**EXERCISE INSTRUCTIONS:**
Copy word for word, please, the lines of the entries below running from the one containing "Designer: Every structure" to the one containing "Designer: Predicted affinity decreases.", both ends included.

**SUPPLIED INFORMATION:**
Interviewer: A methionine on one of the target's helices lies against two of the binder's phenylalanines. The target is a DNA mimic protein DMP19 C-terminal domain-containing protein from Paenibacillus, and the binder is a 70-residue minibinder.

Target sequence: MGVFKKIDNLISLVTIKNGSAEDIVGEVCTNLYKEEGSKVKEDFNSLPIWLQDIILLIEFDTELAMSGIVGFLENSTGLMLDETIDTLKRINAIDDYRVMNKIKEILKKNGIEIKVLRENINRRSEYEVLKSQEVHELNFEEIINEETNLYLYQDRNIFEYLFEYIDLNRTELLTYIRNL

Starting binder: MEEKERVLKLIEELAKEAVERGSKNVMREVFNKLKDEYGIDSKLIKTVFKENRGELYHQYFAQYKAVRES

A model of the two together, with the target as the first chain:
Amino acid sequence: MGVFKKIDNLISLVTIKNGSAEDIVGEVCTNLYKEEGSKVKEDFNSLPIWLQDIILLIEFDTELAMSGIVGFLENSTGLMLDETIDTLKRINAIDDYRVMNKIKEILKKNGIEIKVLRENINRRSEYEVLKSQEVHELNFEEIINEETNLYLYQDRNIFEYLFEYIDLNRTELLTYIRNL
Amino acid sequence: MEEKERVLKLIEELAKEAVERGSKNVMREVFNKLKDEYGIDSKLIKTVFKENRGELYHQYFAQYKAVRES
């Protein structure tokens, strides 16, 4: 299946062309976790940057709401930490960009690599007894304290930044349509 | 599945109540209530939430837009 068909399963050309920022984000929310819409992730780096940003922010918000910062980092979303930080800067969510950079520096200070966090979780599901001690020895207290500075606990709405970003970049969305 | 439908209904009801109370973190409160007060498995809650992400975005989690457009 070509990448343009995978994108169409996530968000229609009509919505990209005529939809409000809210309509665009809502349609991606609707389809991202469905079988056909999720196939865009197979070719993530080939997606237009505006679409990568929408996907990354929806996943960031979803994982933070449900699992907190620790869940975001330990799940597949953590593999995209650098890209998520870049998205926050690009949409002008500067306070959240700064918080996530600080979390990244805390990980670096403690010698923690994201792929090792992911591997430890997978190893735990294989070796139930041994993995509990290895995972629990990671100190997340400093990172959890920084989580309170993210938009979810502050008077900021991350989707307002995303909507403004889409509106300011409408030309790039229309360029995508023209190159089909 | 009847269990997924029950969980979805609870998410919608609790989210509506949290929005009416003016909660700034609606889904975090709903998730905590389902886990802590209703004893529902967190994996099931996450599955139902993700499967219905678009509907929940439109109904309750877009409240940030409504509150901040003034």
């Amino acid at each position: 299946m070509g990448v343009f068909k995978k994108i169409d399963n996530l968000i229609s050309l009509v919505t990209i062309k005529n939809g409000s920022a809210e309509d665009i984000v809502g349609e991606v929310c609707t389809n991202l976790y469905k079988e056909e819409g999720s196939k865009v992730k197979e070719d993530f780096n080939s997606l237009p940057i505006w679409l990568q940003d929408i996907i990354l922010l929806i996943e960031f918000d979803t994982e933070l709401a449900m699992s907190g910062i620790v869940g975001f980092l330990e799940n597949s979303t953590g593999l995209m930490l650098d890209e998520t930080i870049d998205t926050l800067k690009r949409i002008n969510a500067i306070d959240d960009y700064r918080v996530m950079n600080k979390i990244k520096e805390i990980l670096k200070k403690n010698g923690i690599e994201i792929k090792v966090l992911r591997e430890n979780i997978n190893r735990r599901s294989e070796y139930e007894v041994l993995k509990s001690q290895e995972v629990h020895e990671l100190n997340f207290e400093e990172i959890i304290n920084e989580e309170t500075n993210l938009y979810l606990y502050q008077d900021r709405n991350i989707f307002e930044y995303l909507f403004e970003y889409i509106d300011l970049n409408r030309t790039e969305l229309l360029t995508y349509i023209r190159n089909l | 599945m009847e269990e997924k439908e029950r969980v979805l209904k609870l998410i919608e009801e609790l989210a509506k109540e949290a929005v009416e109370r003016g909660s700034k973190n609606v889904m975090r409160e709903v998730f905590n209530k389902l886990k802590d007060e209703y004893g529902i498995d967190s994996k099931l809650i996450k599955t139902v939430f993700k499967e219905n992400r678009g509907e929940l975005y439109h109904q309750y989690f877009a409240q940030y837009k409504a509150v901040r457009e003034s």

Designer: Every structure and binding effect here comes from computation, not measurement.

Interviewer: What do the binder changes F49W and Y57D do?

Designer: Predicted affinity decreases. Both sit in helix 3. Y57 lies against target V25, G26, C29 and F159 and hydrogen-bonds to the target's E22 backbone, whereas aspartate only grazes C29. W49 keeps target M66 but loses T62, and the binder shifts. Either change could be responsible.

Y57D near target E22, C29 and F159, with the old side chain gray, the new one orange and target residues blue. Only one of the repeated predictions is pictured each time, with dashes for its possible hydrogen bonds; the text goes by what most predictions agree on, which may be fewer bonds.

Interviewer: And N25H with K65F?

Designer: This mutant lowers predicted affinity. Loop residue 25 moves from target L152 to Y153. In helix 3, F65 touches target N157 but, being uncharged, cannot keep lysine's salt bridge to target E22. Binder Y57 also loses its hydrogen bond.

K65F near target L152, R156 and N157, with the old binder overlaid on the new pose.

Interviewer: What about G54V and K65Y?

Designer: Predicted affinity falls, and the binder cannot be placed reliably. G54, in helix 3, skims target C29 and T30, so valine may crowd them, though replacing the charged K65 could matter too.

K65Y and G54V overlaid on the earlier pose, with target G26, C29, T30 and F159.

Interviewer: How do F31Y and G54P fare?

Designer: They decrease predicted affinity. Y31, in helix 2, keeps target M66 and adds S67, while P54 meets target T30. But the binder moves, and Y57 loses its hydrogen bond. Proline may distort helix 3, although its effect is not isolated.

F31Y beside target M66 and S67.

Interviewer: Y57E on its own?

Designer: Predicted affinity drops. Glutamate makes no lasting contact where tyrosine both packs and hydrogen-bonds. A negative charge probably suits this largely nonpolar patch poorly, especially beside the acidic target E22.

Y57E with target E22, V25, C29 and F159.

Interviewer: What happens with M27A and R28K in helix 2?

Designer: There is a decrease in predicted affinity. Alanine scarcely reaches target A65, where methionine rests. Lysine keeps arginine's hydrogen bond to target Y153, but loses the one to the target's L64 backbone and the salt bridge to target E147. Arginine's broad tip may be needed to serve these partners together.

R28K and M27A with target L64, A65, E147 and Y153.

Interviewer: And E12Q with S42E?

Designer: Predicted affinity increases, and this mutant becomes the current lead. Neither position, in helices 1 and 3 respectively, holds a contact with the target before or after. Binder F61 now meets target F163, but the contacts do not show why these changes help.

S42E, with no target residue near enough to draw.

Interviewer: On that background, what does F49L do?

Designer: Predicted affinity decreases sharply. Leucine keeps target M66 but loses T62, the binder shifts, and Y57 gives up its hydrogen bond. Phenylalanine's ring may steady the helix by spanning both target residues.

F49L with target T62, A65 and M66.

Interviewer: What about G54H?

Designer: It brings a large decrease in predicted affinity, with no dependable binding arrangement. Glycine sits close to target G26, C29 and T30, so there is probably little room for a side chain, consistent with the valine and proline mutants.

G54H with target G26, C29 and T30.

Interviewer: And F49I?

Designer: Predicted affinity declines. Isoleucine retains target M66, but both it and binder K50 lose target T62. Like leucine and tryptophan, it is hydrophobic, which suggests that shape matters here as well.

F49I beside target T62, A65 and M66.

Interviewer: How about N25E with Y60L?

**SOLUTION TO THIS EXERCISE:**
Designer: Every structure and binding effect here comes from computation, not measurement.

Interviewer: What do the binder changes F49W and Y57D do?

Designer: Predicted affinity decreases. Both sit in helix 3. Y57 lies against target V25, G26, C29 and F159 and hydrogen-bonds to the target's E22 backbone, whereas aspartate only grazes C29. W49 keeps target M66 but loses T62, and the binder shifts. Either change could be responsible.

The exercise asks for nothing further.